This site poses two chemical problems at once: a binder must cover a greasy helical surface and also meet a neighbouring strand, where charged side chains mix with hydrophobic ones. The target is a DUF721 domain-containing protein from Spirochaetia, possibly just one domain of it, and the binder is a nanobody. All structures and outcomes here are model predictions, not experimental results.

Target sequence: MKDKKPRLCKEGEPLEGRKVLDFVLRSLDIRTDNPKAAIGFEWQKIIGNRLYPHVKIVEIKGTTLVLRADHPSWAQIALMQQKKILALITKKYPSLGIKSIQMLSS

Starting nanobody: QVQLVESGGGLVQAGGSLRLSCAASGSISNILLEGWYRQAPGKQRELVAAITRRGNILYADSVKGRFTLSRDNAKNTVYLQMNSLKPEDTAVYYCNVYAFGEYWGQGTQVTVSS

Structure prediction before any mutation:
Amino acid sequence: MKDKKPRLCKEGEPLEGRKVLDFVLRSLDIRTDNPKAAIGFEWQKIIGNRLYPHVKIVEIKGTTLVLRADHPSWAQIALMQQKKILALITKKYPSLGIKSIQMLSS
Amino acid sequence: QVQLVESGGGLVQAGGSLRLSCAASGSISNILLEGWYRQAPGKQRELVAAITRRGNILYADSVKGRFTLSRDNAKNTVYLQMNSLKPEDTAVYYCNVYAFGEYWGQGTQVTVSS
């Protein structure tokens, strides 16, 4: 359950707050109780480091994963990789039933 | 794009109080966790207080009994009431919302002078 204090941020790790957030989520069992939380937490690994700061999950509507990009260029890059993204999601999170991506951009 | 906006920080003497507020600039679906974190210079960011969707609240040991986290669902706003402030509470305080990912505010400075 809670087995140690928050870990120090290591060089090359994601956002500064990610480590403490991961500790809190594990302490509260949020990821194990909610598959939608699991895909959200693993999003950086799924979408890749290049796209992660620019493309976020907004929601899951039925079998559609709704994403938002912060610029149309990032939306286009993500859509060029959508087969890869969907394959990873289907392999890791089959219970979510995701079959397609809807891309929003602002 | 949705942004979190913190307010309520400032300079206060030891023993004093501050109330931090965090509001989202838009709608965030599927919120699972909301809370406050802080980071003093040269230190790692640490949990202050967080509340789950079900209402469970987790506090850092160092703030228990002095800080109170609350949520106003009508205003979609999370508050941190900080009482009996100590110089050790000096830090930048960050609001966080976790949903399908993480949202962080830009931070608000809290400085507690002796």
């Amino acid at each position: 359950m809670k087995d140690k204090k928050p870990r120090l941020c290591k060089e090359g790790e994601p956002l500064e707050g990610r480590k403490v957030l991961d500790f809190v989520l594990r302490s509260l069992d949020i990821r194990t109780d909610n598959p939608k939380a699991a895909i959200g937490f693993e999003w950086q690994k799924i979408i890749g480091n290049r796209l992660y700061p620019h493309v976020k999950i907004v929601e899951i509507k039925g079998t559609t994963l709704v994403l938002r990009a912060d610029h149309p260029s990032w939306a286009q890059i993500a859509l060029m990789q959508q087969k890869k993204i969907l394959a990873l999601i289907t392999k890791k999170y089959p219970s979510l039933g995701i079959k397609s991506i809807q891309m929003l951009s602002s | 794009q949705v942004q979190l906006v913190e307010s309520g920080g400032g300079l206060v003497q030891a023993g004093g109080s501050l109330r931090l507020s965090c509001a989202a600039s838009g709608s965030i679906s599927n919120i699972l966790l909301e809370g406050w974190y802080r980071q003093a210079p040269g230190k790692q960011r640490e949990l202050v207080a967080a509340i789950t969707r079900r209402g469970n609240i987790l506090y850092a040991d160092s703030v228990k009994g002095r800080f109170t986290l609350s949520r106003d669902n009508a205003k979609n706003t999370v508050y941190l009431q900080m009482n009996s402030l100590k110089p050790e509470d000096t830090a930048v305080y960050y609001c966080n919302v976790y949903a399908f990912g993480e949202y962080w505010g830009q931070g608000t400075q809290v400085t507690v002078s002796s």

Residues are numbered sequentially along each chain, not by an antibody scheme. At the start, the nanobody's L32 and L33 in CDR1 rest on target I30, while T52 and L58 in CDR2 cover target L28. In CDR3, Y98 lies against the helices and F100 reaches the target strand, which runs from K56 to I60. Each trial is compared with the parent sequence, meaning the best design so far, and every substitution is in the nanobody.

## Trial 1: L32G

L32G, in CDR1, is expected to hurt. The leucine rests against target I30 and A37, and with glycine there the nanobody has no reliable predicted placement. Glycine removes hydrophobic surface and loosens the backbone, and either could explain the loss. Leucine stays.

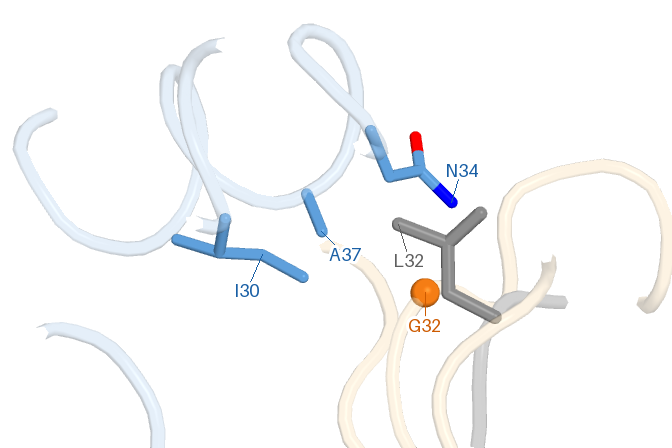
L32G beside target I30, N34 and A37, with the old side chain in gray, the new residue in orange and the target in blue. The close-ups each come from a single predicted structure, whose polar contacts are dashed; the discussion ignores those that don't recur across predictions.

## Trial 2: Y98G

WHAT IS REQUIRED:
Lines of the data above that include the string "QVQLVESGGGLVQAGGSLRLSCAASGSISNILLEGWYRQAPGKQRELVAAITRRGNILYADSVKGRFTLSRDNAKNTVYLQMNSLKPEDTAVYYCNVYAFGEYWGQGTQVTVSS" must each be copied.

RESULT OF THIS EXERCISE:
Starting nanobody: QVQLVESGGGLVQAGGSLRLSCAASGSISNILLEGWYRQAPGKQRELVAAITRRGNILYADSVKGRFTLSRDNAKNTVYLQMNSLKPEDTAVYYCNVYAFGEYWGQGTQVTVSS
Amino acid sequence: QVQLVESGGGLVQAGGSLRLSCAASGSISNILLEGWYRQAPGKQRELVAAITRRGNILYADSVKGRFTLSRDNAKNTVYLQMNSLKPEDTAVYYCNVYAFGEYWGQGTQVTVSS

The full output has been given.